The types of guarantees you have seen so far refer to the stream processor component only. In a real-word streaming architecture however, it is common to have several connected components. In the very simple case, there will be at least one source and one sink apart from the stream processor. End-to-end guarantees refer to result correctness across the data processing pipeline. To assess end-to-end guarantees, one has to consider all the components of an application pipeline. Each component provides its own guarantees and the end-to-end guarantee of the complete pipeline would be the weakest of each of its components. It is important to note that sometimes you can get stronger semantics with weaker guarantees. A common case is when a task performs idempotent operations, like maximum or minimum. In this case, you can achieve exactly-once semantics with at-least-once guarantees.
In this chapter, you have learned the fundamental concepts and ideas of data stream processing. You have seen the dataflow programming model and learned how streaming applications can be expressed as distributed dataflow graphs.
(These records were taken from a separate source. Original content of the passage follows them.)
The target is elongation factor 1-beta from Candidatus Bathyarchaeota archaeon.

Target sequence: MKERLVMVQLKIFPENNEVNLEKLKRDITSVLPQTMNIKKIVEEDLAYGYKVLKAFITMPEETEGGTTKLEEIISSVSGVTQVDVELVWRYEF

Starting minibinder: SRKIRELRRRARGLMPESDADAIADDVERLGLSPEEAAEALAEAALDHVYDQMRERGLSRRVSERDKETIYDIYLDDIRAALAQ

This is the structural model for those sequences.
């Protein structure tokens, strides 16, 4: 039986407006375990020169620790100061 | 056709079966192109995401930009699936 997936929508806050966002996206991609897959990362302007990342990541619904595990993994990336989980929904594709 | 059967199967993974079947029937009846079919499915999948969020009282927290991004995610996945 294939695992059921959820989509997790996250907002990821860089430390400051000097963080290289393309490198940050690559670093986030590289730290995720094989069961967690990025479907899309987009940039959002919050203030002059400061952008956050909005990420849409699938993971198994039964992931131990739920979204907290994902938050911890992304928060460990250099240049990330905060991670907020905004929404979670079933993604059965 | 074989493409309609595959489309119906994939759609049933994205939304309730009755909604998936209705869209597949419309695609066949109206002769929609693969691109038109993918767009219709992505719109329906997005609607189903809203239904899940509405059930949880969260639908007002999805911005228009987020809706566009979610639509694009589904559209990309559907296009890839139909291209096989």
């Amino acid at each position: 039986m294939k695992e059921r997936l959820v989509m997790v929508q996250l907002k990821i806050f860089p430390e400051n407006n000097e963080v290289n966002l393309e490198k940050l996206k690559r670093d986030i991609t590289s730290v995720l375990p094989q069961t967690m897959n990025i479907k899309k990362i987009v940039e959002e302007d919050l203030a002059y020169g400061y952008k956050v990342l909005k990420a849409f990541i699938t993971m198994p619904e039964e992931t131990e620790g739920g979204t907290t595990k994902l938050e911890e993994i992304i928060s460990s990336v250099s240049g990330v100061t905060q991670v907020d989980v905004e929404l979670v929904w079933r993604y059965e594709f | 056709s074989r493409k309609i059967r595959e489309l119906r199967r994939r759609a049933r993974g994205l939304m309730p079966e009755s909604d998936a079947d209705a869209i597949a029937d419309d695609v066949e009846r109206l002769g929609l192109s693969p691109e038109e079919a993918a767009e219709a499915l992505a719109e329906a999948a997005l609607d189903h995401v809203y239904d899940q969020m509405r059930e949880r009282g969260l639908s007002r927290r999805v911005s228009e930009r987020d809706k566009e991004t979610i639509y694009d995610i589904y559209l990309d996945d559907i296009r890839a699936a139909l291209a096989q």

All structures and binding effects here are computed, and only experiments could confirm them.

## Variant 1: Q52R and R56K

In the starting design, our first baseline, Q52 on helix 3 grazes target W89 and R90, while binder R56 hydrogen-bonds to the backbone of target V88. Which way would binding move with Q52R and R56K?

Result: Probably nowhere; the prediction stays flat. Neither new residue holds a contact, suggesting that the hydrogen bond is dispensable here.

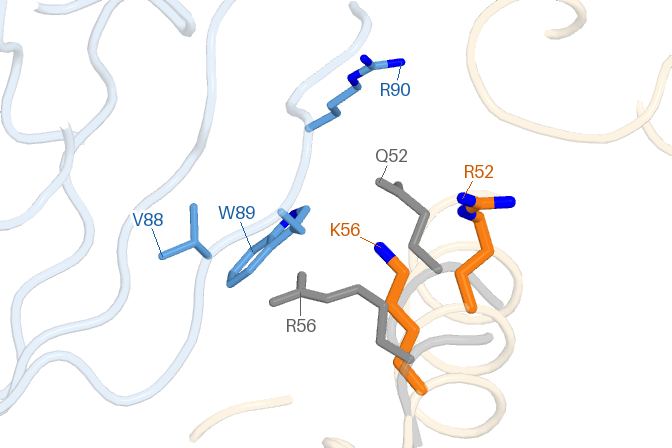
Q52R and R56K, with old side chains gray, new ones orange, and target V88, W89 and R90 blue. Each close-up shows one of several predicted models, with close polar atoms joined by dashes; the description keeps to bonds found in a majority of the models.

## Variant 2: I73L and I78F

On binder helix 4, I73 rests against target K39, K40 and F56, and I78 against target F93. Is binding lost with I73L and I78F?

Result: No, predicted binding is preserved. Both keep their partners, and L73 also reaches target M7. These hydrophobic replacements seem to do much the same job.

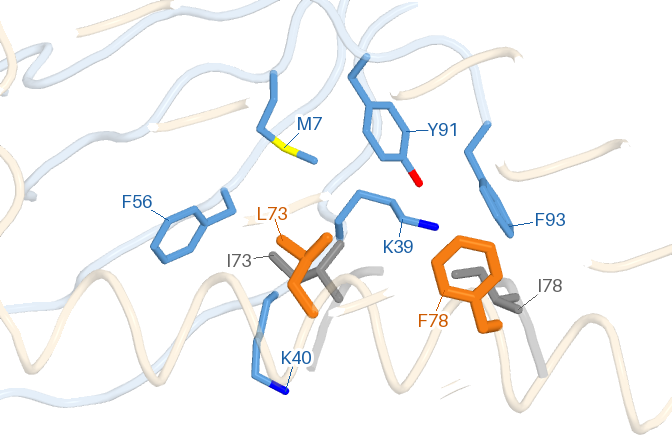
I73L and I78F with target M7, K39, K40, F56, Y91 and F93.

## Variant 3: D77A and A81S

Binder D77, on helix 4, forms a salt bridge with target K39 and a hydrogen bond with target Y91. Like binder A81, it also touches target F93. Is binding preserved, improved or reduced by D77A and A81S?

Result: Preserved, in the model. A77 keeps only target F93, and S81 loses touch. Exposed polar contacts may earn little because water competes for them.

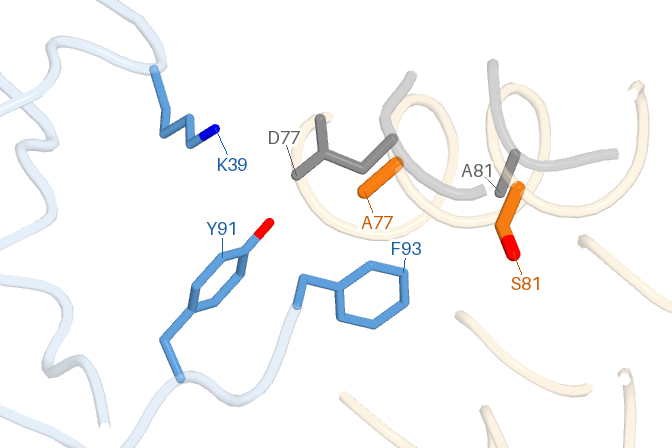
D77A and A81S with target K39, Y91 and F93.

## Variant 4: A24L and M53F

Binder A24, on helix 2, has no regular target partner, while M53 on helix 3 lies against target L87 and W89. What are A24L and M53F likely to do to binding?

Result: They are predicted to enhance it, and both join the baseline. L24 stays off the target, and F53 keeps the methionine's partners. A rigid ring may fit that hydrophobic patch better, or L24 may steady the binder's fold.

Next, you have looked into the requirements of processing infinite streams in parallel and you have realized the importance of latency and throughput for stream applications. You have learned basic streaming operations and how you can compute meaningful results on unbounded input data using windows. You have wondered about the meaning of time in stream processing and you have compared the notions of event time and processing time. Finally, you have seen why state is important in streaming applications and how you can guard it against failures and guarantee correct results.
Up to this point, we have considered streaming concepts independently of Apache Flink. In the rest of this book, we are going to see how Flink actually implements these concepts and how you can use its DataStream APIs to write applications that use all of the features that we have introduced so far.